Parsing iTunes XML Data with F#


I’m kind of a music nerd and I’m a fan of all kinds of music from Hip-Hop to Classical music. As a developer, I always listen to music while I work. And I strive for the highest music quality and seek out the best listening experience.


I am currently living in Lagos, Nigeria. And as music services go, We don’t have Spotify or Google Play Music. We have only Apple’s iTunes and Microsoft’s Groove Music. That said iTunes is my Go-To service for purchasing and listening to music.

Recently, Nigeria entered into a recession and the Dynamic Currency Conversion (DCC) was banned. Some banks put a $100 limit on debit cards for native dollar transactions while others ban it completely. Apple recently switched to using DCC which means that I can not pay for my iTunes subscription anymore (Talk about having a first-world problem in a third-world country. *laughs*)

All this lead to Apple cancelling my subscription and with it, yanking off tracks from my playlists automatically. However, I was able to extract my original playlist data from one of my systems by not connecting to the internet and then using the export function in iTunes.


I was able to export all of my iTunes data but to put it lightly, it is the most horrendous piece of XML ever created. Doubt it? Let’s take a look shall we?

Really Bad XML

Explaining all the flaws of this XML format is worthy of it’s own blog post. However, what I will say is that enforcing the order of child elements in XML is (to quote James Gosling) “the work of the Devil”

My Goal was simply to extract all of my playlist information from the XML. That way I could figure out how to migrate to another Music Service or even roll out my own.

Domain Modelling

Any experienced programmer will tell you that data structures are very important in solving problems. In fact Linus Torvalds once said

I will, in fact, claim that the difference between a bad programmer and a good one is whether he considers his code or his data structures more important.
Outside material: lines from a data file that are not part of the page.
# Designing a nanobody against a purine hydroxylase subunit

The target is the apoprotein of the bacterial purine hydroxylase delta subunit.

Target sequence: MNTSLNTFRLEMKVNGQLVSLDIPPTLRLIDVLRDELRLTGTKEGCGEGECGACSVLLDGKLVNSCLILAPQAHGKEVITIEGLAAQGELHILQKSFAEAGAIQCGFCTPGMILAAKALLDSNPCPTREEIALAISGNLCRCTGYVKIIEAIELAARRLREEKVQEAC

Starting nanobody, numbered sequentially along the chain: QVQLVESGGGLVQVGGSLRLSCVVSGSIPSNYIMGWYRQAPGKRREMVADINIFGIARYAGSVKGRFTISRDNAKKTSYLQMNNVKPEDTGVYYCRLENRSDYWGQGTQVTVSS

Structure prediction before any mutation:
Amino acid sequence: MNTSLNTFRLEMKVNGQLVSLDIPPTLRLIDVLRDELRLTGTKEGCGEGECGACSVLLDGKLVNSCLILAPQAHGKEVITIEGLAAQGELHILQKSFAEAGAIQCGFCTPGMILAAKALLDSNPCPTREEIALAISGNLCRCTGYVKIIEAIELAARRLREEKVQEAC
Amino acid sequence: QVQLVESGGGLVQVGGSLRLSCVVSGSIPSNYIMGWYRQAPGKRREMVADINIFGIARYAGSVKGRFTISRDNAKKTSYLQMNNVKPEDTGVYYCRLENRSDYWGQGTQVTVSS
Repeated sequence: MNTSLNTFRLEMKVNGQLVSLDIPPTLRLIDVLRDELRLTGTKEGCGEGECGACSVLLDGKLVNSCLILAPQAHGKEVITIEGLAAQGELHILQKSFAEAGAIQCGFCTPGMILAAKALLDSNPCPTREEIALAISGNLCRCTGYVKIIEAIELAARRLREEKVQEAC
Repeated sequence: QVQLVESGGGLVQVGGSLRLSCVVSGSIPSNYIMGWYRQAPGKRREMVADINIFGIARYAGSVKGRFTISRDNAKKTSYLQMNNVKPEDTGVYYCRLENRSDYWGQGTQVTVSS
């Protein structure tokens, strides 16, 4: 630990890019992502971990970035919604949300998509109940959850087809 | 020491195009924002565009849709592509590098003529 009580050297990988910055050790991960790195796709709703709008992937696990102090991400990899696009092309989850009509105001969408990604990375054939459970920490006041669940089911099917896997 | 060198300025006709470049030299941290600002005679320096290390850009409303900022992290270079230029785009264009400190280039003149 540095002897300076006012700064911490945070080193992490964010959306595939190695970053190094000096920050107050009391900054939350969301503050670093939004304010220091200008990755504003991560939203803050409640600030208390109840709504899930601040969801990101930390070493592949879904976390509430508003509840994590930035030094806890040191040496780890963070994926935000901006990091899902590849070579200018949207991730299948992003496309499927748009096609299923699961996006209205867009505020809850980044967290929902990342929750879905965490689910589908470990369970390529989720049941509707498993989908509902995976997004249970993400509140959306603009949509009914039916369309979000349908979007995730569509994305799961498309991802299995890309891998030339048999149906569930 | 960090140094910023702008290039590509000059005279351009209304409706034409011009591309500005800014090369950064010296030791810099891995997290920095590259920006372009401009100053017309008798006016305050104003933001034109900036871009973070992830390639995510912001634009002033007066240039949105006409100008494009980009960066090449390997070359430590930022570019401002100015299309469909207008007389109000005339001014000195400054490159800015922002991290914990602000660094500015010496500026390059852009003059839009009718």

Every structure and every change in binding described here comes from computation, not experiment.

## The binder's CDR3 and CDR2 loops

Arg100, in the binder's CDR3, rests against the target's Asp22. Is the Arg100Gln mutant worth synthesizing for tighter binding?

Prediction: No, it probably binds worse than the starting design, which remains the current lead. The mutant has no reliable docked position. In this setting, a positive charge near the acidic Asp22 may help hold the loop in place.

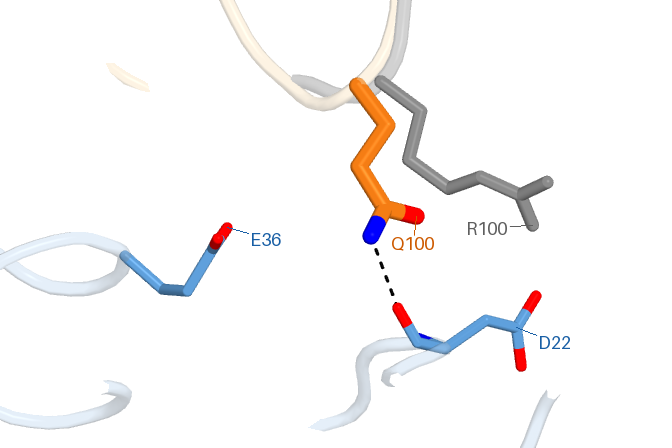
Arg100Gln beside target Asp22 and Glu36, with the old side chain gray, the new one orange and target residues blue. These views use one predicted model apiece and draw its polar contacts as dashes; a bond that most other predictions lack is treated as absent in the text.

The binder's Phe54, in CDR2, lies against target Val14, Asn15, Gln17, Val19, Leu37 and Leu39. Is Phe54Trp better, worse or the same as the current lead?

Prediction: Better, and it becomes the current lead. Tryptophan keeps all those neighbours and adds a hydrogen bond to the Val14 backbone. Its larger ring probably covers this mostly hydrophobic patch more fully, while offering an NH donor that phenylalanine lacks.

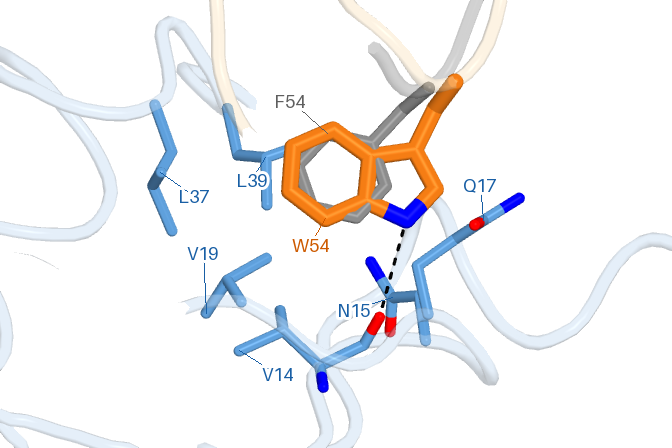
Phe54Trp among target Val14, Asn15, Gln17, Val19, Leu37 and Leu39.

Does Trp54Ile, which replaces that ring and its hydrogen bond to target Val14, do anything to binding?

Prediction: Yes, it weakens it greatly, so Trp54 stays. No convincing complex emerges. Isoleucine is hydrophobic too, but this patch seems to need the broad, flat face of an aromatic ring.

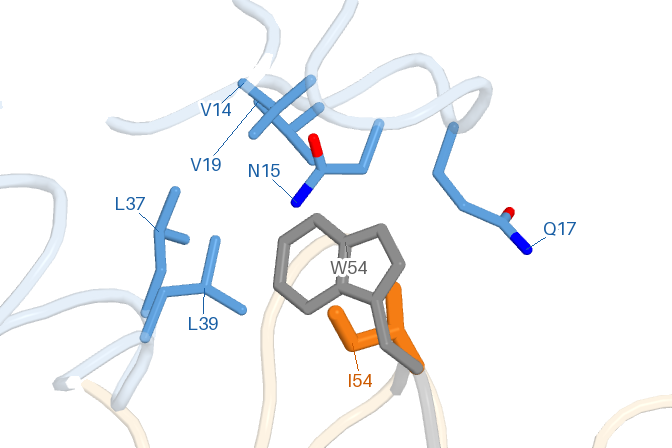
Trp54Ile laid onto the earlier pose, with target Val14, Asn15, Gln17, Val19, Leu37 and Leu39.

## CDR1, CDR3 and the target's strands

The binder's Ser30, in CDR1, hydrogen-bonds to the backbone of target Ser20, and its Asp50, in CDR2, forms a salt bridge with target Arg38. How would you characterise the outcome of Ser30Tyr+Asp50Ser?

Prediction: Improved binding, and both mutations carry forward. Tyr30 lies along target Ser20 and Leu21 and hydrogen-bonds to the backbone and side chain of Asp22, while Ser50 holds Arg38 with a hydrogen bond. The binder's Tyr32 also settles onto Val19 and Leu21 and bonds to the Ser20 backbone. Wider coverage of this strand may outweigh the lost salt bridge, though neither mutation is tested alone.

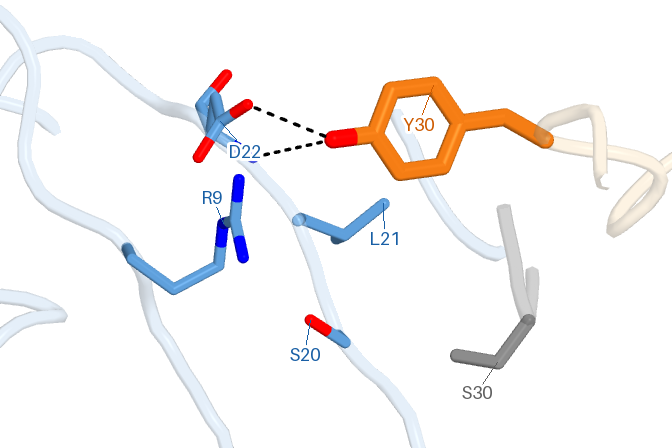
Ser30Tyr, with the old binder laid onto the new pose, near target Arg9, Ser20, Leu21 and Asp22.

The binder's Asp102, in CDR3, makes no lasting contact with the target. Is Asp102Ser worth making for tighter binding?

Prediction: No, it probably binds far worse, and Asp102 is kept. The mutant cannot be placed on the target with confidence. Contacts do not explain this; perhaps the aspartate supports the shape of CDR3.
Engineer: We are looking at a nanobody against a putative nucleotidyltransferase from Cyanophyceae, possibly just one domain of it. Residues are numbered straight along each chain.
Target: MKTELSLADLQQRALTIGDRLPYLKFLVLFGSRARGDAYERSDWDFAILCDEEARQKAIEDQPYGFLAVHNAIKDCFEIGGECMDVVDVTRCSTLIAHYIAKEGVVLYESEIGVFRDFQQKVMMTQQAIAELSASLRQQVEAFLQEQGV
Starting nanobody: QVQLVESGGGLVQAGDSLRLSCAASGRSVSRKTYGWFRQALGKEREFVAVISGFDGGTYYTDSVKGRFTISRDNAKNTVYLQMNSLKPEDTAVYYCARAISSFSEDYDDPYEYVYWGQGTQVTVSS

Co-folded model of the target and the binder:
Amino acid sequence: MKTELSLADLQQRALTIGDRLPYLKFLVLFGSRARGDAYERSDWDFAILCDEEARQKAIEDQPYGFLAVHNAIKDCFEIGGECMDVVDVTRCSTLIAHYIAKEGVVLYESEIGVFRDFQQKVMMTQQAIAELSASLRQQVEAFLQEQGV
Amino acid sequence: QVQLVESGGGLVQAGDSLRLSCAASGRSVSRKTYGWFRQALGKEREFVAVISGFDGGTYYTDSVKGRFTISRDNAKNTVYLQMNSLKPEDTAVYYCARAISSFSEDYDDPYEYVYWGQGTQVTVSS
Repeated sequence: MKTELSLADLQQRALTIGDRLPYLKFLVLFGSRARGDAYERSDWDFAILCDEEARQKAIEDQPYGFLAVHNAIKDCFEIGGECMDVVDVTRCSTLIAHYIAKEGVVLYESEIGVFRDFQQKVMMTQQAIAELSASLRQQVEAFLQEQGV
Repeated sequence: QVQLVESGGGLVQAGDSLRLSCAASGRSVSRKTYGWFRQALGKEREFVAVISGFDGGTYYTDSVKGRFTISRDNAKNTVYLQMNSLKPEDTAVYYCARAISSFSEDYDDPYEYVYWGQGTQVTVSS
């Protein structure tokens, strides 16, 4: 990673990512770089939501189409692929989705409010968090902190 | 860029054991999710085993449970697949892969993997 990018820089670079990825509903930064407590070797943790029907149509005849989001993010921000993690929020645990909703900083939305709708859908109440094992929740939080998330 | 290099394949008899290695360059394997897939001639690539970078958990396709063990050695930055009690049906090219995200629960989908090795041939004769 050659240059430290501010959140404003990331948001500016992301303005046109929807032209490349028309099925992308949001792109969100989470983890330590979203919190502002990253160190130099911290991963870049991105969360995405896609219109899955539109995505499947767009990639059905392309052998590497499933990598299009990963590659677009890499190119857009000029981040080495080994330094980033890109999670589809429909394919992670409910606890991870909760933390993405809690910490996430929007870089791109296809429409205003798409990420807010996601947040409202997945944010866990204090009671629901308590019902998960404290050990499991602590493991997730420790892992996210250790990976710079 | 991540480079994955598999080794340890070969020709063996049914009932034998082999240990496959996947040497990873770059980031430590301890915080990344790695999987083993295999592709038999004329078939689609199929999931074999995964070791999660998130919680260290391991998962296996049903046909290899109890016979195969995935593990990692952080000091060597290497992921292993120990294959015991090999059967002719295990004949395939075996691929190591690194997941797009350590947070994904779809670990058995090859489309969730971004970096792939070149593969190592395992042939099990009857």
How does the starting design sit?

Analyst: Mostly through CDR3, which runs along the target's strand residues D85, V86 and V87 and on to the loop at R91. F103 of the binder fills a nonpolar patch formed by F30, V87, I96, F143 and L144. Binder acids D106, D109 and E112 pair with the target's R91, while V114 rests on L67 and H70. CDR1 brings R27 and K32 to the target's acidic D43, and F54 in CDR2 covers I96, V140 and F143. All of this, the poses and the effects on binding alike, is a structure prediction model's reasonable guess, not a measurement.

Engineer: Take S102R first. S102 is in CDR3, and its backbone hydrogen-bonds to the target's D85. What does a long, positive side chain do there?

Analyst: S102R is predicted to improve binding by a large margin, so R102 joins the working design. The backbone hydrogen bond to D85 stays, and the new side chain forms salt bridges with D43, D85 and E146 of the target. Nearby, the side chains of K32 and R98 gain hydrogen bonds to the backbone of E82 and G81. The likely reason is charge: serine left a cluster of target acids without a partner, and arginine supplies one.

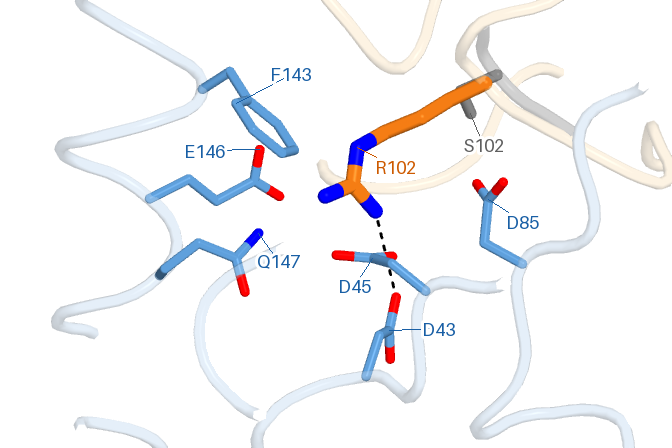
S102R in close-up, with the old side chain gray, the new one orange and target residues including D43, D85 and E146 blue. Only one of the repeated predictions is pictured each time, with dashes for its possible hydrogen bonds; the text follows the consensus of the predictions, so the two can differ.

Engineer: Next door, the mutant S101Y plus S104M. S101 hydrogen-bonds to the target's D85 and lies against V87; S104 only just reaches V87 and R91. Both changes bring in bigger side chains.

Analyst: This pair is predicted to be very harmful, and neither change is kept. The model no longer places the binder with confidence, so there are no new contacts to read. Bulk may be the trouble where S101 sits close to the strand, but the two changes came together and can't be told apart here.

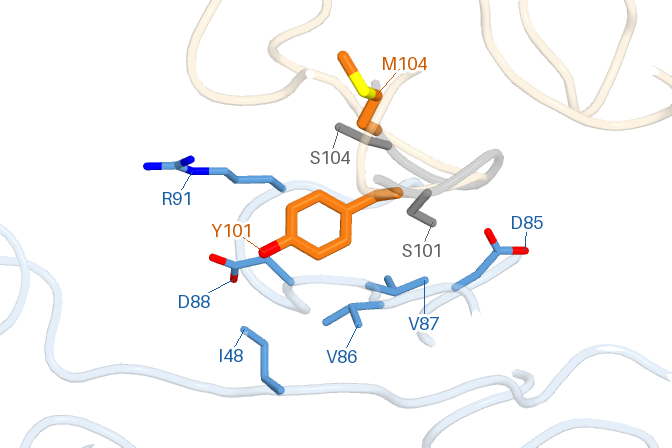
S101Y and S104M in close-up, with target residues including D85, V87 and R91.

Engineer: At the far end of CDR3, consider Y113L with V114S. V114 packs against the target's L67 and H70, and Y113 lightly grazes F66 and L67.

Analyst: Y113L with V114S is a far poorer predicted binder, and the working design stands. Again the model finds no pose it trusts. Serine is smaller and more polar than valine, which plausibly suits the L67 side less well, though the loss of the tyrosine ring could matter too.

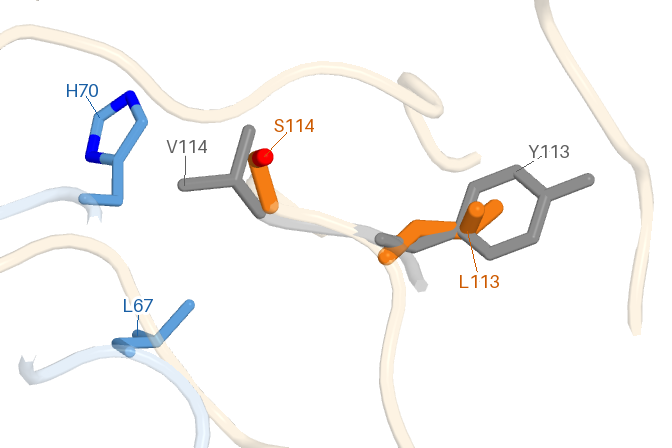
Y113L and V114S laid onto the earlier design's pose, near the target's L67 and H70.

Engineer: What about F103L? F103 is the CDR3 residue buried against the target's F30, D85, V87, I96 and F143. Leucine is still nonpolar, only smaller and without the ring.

This fact couldn’t get any clearer after I botched the initial domain model by trying to model the tags rather than the data structures they represented.

For starters, I called the Discriminated Union PList which was wrong because Integer, Date, String… aren’t types of PList. None was my way of describing any Tag I could not understand which is a lazy way of trying to model the Domain. A Domain model should be as exhaustive as possible. Also Key isn’t exactly part of the domain. It isn’t a type of value.

Because of this, coming up with a algorithm to parse the document ended up becoming more difficult than I imagined. Using this domain I had the following implementation for parsing the data.

Suffice to say, I was heading no where fast. However, it had a few clever ideas like using pattern matching on line 13 to pick the child elements in twos. I also tried treating dict and array as special PLists with their own match cases which was just plain wrong.


One of the reasons that I decided to model the elements rather than the domain was because of the complexity of dict and arrays. Dictionaries contain key value pairs. And these values could also be other Dictionaries. The second image really shows this point

Dictionaries could contain Arrays that Contain Dictionaries that Contain Arrays…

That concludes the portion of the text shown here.